他的家族这么庞大,作为百年望族,家底雄厚,就算他愿意放下权利,天元帝也不一定容得下他这一个大族。
胜者为王败者寇,凤家占了江山这么些年,是不是也该气数尽了?也许这是天意使然,那他,自然不能逆天而为。
见秦丞相毫无反应,凤铭宥急道:“外公,你到底要考虑到什么时候?再这样下去,这京都还有我们家的容身之地吗?”
听闻这话,秦丞相终于抬起头来看着凤铭宥,“既然这样,我们告诉凤沧瑜,我们愿意合作,他的人手何时能来?”
凤铭宥欣喜若狂,“外公你答应了?我这就去跟凤沧瑜说。只要答应合作,人手即日就出发,最多两个月就能来到京都。”

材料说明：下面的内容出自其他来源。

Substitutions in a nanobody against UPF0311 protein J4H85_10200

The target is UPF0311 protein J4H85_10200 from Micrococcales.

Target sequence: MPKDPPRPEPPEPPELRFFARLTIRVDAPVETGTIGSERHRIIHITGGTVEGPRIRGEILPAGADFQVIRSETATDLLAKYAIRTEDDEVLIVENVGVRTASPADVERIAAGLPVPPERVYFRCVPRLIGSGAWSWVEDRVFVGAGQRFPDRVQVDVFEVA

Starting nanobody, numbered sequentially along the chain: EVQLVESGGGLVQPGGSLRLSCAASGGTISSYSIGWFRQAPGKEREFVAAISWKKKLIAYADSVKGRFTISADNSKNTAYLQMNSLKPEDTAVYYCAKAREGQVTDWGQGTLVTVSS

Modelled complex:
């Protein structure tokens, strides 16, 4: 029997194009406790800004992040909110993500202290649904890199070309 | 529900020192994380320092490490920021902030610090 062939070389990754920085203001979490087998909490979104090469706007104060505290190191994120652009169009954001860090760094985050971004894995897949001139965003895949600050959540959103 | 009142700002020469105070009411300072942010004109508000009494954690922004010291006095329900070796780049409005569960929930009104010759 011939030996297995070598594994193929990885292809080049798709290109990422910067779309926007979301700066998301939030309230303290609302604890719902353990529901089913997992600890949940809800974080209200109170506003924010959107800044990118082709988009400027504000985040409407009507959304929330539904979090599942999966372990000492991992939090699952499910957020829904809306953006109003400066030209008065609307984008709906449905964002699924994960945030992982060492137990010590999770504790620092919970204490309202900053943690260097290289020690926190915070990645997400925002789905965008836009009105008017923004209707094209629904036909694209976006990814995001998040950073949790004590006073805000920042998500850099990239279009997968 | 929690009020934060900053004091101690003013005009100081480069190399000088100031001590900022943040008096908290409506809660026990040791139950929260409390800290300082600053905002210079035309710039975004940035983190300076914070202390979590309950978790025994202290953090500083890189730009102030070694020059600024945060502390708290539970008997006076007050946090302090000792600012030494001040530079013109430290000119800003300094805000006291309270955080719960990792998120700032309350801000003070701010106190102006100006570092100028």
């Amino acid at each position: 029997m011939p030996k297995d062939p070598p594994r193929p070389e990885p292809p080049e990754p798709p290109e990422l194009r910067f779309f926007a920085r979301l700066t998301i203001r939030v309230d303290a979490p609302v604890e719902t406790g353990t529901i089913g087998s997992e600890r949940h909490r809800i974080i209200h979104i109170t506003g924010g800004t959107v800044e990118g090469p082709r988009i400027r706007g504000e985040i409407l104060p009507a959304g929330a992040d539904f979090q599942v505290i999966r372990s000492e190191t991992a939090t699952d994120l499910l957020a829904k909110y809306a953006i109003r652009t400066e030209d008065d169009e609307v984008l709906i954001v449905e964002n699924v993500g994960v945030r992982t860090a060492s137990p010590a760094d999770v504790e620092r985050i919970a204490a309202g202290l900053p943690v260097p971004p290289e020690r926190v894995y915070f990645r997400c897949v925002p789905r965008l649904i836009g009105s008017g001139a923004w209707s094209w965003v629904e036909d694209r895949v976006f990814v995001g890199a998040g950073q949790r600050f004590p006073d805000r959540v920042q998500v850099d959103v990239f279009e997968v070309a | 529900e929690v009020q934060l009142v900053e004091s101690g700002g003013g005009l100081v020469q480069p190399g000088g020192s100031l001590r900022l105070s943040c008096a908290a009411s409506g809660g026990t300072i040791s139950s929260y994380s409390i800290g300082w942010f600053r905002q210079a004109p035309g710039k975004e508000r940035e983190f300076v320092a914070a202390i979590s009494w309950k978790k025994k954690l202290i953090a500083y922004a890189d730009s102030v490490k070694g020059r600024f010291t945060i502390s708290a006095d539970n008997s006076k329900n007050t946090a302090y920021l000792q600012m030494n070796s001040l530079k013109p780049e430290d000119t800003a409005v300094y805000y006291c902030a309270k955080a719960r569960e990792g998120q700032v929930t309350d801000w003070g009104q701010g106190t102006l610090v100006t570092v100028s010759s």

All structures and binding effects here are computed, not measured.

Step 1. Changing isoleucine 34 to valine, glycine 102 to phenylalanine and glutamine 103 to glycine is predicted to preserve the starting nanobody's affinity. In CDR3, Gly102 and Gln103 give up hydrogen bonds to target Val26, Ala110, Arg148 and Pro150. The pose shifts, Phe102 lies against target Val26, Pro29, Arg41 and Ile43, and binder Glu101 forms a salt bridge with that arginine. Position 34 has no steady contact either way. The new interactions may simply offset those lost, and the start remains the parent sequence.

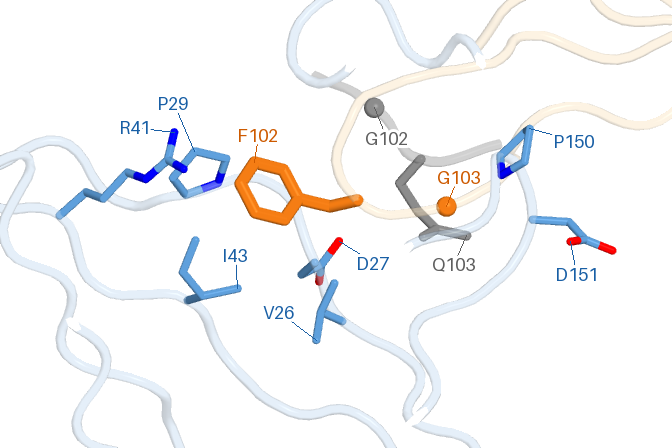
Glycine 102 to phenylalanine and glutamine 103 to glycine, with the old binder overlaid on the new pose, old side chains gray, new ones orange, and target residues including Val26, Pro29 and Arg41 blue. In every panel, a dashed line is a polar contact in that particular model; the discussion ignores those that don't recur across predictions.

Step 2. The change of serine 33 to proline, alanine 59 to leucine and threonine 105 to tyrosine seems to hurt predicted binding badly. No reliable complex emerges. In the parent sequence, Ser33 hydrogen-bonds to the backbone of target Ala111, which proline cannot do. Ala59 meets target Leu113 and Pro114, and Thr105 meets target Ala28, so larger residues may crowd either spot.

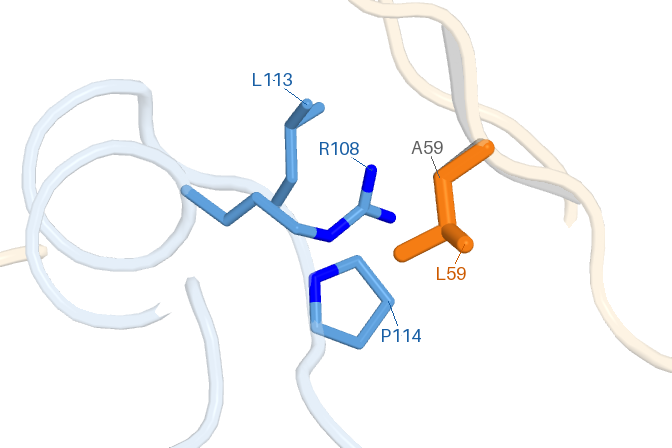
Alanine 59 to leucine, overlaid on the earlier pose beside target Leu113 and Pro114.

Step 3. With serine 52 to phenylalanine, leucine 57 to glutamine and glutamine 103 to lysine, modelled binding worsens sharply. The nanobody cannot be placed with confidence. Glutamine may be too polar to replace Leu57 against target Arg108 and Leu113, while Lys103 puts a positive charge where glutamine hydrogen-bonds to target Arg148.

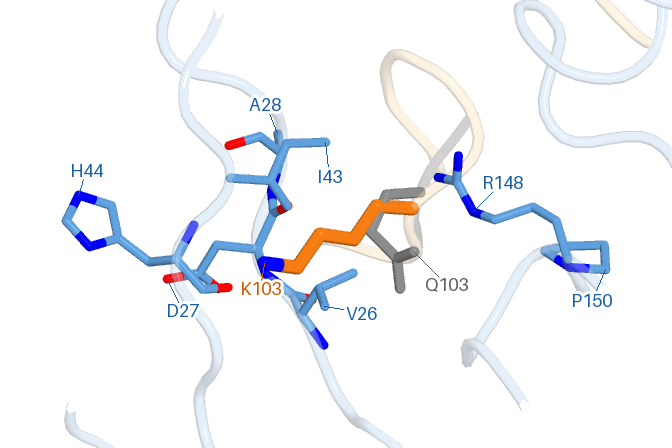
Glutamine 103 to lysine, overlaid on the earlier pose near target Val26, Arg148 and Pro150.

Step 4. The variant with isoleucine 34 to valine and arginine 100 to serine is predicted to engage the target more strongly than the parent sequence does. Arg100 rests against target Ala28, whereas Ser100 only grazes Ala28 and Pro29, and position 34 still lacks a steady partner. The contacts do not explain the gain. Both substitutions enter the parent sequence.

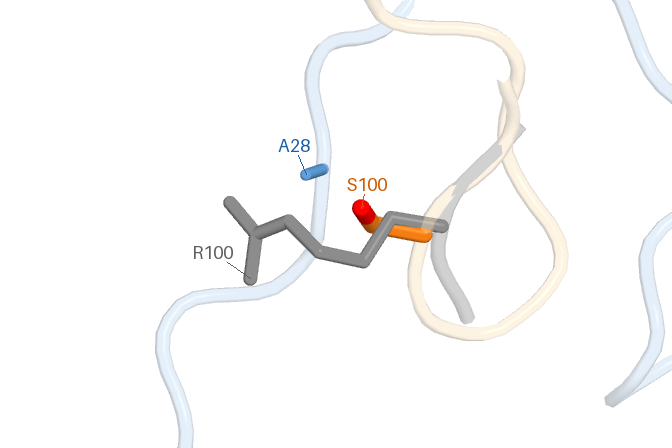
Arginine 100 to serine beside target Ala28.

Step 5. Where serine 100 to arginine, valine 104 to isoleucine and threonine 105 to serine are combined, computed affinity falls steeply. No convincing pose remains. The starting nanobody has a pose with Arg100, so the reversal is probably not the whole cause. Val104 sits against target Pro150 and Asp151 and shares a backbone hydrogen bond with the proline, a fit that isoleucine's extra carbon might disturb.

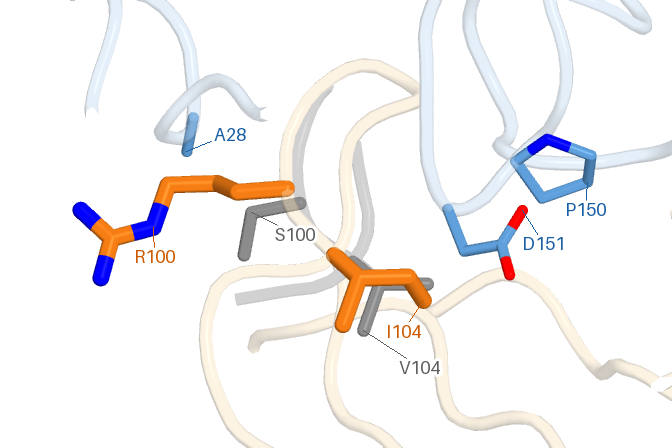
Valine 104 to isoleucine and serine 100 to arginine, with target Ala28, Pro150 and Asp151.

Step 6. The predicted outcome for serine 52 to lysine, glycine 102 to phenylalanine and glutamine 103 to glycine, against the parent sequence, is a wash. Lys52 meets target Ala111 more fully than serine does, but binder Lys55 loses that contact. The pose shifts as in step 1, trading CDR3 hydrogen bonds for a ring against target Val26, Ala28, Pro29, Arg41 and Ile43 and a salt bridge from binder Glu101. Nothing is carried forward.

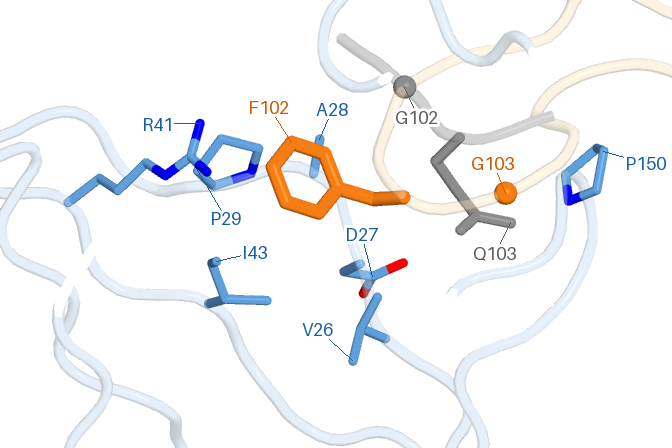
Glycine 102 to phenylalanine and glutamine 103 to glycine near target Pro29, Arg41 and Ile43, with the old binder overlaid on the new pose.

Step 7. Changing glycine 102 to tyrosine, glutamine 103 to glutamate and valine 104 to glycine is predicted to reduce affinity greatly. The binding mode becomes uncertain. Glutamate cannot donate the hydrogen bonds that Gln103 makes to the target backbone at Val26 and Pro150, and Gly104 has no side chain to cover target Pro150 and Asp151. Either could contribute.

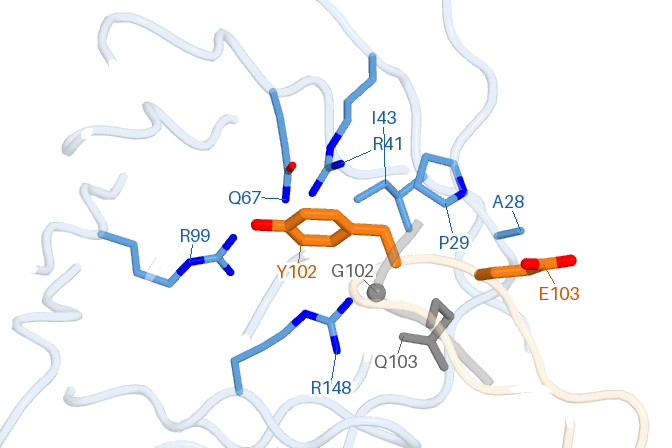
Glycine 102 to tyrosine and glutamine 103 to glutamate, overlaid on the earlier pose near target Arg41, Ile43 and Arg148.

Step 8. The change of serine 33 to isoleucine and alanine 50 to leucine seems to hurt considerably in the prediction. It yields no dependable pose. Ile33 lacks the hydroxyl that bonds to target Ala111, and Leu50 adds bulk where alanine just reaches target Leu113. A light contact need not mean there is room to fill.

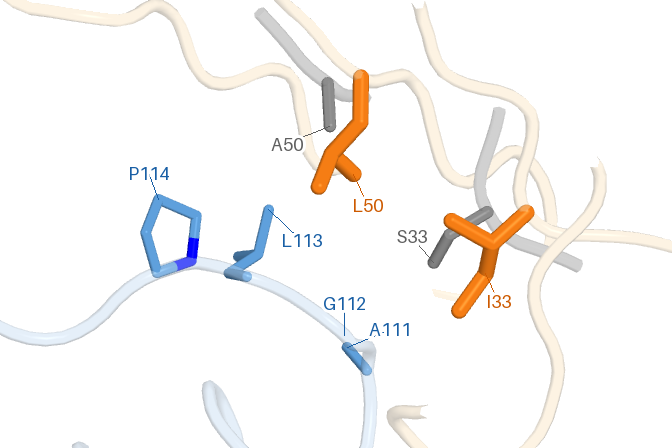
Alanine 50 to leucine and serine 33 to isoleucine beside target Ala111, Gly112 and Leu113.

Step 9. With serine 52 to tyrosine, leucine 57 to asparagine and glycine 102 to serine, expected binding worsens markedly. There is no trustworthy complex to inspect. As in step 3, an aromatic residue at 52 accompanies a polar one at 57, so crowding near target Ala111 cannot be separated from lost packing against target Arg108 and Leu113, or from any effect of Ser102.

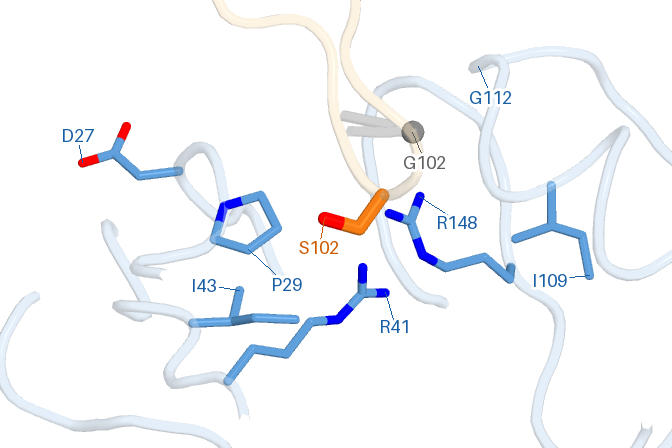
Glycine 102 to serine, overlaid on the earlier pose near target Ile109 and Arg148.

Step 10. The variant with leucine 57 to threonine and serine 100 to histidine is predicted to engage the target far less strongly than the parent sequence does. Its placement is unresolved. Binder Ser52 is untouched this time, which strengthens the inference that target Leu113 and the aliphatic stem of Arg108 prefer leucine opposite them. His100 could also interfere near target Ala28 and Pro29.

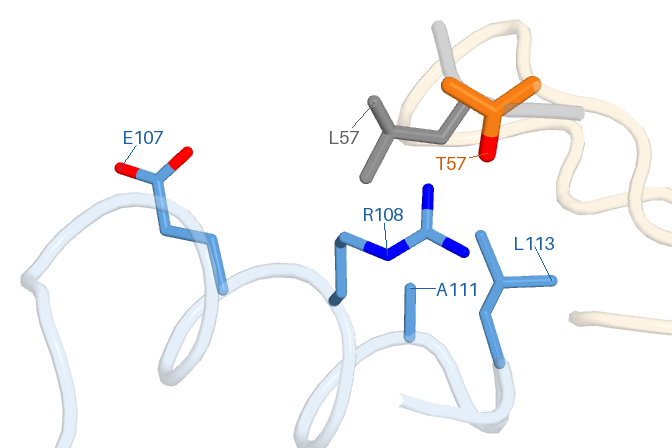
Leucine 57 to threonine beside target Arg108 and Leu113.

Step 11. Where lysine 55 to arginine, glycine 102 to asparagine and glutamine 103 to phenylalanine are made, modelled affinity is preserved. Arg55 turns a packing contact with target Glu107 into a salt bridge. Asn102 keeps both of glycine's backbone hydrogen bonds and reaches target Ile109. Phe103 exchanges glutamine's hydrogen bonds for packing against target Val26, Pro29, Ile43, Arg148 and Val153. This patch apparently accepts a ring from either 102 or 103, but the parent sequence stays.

“两个月?快马到渝州都要一个月,他大张旗鼓领兵来犯,凤城天能不拦截?”
“还请外公放心,宥儿会自荐挂帅,到时候落败至多被罚一顿。而且,既然凤沧瑜已经兵临城下,父皇还能有机会罚我吗?”
凤铭宥笑得癫狂,仿佛已经看到结局,看到自己铲除异己,身穿五爪真龙袍坐拥江山。
“既然如此,我就亲自去跟凤沧瑜谈谈。”秦丞相说着招呼侍卫前来,让他给凤沧瑜送信,约在酒楼谈话。

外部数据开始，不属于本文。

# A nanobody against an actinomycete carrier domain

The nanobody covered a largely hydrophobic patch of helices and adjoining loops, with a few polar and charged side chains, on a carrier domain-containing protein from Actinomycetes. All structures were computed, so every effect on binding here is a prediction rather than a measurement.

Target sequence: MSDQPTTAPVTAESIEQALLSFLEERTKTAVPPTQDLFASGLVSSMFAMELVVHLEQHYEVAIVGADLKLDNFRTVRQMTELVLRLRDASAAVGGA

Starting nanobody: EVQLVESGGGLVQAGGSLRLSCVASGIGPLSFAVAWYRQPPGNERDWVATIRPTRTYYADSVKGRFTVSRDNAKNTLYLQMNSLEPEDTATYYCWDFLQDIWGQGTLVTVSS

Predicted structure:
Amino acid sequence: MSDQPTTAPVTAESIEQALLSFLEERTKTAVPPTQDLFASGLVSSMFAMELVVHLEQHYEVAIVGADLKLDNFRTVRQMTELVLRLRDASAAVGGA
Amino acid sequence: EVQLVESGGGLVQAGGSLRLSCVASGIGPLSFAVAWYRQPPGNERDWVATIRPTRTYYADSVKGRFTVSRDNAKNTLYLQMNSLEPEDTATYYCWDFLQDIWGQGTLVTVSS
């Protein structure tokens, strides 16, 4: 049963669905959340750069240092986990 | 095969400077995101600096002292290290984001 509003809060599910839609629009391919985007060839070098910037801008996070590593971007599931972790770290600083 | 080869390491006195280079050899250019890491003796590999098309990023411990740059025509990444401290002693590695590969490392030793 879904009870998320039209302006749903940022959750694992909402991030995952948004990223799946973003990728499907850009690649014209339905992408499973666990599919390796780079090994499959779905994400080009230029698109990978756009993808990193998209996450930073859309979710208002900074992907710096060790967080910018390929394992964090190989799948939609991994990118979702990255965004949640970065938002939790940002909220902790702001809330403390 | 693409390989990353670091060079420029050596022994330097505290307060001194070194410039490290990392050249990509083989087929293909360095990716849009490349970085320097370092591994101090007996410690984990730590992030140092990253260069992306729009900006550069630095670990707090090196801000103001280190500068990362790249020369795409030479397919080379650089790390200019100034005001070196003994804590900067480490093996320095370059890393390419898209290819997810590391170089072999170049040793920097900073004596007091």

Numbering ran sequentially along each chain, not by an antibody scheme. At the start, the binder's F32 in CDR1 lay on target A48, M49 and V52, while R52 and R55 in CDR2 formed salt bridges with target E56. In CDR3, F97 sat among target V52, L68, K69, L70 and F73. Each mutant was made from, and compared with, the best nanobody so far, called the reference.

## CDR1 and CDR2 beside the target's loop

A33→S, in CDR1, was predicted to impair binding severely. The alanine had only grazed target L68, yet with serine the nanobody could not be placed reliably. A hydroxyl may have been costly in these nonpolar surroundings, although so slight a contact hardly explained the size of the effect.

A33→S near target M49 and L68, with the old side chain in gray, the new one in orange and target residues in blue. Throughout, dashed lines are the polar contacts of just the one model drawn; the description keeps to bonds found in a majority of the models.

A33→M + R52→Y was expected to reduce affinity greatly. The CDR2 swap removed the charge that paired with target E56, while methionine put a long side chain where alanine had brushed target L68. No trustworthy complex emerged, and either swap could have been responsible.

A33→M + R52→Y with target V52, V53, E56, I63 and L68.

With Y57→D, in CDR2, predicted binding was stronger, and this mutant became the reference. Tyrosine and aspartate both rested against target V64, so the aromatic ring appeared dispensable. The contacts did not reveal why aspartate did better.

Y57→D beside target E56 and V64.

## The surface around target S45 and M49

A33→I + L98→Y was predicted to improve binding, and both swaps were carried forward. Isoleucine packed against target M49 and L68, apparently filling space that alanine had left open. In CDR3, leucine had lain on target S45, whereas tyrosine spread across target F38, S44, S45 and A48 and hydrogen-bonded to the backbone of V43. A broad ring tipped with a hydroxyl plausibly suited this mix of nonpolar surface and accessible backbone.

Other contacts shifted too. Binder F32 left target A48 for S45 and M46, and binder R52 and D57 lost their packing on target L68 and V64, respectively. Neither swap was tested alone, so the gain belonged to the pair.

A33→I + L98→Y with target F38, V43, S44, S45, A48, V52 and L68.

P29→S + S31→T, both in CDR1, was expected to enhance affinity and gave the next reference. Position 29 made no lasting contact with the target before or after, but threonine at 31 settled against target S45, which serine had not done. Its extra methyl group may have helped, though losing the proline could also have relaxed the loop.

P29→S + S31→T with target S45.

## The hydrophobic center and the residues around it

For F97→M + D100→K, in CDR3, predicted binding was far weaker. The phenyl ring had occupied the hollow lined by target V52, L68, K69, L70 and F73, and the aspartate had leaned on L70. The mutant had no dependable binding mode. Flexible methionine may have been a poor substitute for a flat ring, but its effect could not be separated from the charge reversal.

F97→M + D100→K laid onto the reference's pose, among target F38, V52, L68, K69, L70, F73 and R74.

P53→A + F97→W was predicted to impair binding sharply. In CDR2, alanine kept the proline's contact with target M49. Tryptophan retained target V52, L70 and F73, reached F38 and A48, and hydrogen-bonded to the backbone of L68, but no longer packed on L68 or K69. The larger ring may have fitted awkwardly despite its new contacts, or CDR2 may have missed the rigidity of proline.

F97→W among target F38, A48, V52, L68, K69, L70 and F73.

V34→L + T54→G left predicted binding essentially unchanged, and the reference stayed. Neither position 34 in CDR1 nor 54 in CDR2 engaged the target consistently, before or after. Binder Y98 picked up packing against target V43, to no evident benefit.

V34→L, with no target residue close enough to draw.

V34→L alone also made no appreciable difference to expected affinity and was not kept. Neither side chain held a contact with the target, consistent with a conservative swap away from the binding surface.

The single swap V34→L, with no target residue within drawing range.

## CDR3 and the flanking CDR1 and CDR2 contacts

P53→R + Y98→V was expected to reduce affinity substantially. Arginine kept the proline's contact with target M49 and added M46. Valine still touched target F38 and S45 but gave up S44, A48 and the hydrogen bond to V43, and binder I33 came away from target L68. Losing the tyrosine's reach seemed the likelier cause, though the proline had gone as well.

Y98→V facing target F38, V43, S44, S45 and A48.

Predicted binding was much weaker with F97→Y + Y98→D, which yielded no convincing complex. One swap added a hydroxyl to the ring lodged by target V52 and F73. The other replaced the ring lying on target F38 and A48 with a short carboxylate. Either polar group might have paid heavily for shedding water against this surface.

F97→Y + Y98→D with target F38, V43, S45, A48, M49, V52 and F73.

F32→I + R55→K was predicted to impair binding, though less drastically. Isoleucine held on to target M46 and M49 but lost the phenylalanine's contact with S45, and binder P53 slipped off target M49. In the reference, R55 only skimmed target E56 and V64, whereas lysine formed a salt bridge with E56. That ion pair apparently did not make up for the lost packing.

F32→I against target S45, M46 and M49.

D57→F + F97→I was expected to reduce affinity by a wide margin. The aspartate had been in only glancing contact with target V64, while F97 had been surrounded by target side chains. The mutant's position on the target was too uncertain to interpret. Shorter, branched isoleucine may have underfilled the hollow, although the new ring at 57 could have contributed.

秦丞相不大放心凤铭宥,事关重大,万一被旁人摆了一道,可就为时晚矣,他决定亲自前去看看。
既然打定主意,秦丞相自然得亲力亲为,若是交给凤铭宥来办,只怕要赔上老命。
朝堂上的所有官员,似乎都嗅到了阴谋的气息,这大邺,只怕是要变天了。于是人人择明主而侍,不过。。。。。。这明主也是个人看法不同。天,还不知道要如何变幻。
凤铭洛新婚刚过五天,便早早结束了他的假期,回到朝堂之上。镇南王领兵进犯,家以国为本,若是国破了,家又何存?凤铭洛自然不能置身事外。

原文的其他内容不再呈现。